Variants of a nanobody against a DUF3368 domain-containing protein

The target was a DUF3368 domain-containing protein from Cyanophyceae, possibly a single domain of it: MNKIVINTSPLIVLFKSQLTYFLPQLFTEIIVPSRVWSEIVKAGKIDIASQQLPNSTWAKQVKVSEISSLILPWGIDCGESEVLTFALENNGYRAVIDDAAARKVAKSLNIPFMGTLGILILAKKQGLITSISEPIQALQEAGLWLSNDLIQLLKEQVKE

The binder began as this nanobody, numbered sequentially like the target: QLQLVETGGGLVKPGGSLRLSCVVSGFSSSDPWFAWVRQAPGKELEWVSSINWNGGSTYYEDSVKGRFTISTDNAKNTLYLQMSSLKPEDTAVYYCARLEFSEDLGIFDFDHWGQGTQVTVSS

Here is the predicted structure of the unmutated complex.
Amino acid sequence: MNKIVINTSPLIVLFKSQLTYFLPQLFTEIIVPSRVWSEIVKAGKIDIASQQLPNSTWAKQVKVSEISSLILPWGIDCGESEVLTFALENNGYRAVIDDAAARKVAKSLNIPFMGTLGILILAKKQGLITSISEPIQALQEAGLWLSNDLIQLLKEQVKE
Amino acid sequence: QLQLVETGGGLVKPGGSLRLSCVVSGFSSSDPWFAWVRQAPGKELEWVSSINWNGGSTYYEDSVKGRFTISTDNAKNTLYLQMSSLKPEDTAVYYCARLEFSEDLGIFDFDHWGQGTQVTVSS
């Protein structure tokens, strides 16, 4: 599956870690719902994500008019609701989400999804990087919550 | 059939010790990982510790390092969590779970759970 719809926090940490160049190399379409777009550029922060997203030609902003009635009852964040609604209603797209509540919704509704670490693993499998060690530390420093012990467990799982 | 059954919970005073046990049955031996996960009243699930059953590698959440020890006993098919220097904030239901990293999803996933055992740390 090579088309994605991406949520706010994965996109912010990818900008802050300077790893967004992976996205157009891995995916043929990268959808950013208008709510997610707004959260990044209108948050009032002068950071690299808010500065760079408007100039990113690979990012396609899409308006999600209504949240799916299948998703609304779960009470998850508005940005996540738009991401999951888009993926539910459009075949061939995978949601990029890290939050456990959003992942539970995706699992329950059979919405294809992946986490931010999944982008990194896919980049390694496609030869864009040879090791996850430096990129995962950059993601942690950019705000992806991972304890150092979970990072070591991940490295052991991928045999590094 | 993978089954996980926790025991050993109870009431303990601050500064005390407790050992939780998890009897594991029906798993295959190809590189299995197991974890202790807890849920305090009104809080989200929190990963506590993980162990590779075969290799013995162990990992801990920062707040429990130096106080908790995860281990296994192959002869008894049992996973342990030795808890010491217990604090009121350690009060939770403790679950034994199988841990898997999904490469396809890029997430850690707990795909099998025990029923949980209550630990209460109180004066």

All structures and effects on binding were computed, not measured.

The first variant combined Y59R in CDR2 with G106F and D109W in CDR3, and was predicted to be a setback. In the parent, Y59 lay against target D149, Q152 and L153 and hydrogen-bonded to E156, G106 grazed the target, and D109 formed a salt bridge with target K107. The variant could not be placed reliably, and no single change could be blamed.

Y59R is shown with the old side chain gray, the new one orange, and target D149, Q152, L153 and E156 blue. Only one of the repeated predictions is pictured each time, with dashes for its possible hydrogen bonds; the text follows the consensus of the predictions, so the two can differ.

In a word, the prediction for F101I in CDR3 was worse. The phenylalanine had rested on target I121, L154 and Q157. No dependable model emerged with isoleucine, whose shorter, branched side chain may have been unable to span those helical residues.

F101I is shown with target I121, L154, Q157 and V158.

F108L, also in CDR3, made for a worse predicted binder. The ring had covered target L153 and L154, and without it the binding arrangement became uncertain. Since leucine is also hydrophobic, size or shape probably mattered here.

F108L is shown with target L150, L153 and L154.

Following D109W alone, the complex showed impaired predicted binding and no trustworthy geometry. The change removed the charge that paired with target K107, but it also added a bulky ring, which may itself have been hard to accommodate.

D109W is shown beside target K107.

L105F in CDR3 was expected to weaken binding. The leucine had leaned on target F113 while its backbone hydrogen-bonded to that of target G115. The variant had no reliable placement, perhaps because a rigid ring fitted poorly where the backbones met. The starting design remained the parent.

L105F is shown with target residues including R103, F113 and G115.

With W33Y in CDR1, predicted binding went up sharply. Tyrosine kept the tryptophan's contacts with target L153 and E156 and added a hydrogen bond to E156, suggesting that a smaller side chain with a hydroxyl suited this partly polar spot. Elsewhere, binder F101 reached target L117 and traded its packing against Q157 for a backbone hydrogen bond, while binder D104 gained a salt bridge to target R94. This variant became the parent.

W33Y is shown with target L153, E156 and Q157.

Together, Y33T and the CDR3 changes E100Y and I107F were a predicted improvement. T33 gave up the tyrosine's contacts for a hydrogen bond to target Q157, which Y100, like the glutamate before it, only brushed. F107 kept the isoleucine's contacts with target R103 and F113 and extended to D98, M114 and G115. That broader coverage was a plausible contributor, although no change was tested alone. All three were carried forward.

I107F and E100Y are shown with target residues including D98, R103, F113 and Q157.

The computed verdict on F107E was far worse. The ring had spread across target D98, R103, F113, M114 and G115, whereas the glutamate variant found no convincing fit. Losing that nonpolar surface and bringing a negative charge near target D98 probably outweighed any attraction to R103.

==========

■ EXERCISE DESCRIPTION
Your reply must consist solely of the number of lines in the listing above that include the word "acid".

■ SOLUTION BELOW
2